— TASK BRIEF —
Set down exactly the lines of the records from the top to the line containing "Predicted starting complex, target"; include both.

— RECORDS SUPPLIED —
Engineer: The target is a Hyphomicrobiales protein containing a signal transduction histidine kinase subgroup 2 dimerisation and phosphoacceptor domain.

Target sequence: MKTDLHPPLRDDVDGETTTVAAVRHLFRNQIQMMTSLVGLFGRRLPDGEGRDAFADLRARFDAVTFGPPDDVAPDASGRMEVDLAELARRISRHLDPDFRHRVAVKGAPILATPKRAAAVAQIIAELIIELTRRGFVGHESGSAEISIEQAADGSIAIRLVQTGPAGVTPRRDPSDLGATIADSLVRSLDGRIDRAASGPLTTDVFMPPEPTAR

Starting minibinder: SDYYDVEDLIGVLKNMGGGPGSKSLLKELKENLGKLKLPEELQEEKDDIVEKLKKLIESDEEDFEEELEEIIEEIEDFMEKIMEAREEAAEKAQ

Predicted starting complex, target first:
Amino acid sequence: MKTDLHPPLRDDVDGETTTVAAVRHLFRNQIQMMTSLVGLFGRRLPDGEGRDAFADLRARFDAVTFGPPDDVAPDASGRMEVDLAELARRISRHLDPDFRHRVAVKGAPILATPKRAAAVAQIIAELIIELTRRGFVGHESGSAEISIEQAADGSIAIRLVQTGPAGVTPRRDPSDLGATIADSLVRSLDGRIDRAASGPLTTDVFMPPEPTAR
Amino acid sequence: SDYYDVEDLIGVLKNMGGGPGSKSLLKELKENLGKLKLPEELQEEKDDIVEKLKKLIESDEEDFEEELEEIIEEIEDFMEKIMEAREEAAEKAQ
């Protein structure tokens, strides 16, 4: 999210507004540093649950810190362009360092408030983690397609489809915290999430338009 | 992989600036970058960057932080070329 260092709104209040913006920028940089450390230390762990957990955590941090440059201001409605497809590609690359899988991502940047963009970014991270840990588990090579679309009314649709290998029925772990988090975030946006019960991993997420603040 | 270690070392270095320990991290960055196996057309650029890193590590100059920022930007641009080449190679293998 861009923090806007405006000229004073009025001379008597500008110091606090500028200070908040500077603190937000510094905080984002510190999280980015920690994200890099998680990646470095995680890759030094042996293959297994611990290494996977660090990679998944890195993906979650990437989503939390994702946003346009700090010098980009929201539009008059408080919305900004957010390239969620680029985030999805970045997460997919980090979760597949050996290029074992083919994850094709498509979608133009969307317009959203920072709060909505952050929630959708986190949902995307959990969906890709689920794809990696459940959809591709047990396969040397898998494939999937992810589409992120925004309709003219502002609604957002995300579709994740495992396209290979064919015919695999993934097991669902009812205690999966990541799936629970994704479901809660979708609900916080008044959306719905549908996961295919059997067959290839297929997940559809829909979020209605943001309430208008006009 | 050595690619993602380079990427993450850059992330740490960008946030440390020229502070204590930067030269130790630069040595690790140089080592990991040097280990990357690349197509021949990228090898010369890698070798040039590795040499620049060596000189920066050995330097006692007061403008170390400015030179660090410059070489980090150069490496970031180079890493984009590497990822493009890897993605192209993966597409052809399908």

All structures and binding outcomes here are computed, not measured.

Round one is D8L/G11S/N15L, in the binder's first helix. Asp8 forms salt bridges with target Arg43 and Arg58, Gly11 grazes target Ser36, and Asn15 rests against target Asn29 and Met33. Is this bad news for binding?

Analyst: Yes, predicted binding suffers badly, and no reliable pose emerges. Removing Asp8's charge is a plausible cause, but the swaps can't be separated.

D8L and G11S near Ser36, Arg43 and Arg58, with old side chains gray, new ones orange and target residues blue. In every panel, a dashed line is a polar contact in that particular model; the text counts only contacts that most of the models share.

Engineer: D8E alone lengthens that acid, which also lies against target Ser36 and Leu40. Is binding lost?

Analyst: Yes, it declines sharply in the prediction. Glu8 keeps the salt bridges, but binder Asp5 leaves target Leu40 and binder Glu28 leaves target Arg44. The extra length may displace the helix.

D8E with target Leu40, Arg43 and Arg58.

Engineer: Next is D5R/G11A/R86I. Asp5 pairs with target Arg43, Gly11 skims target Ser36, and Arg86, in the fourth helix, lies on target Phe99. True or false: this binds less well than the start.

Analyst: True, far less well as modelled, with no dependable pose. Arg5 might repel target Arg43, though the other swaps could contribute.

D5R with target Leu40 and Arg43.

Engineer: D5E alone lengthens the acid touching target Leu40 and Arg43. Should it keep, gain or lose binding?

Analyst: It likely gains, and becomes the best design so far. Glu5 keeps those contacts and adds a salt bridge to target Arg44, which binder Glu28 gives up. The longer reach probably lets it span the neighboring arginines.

— FINISHED EXERCISE —
Engineer: The target is a Hyphomicrobiales protein containing a signal transduction histidine kinase subgroup 2 dimerisation and phosphoacceptor domain.

Target sequence: MKTDLHPPLRDDVDGETTTVAAVRHLFRNQIQMMTSLVGLFGRRLPDGEGRDAFADLRARFDAVTFGPPDDVAPDASGRMEVDLAELARRISRHLDPDFRHRVAVKGAPILATPKRAAAVAQIIAELIIELTRRGFVGHESGSAEISIEQAADGSIAIRLVQTGPAGVTPRRDPSDLGATIADSLVRSLDGRIDRAASGPLTTDVFMPPEPTAR

Starting minibinder: SDYYDVEDLIGVLKNMGGGPGSKSLLKELKENLGKLKLPEELQEEKDDIVEKLKKLIESDEEDFEEELEEIIEEIEDFMEKIMEAREEAAEKAQ

Predicted starting complex, target first:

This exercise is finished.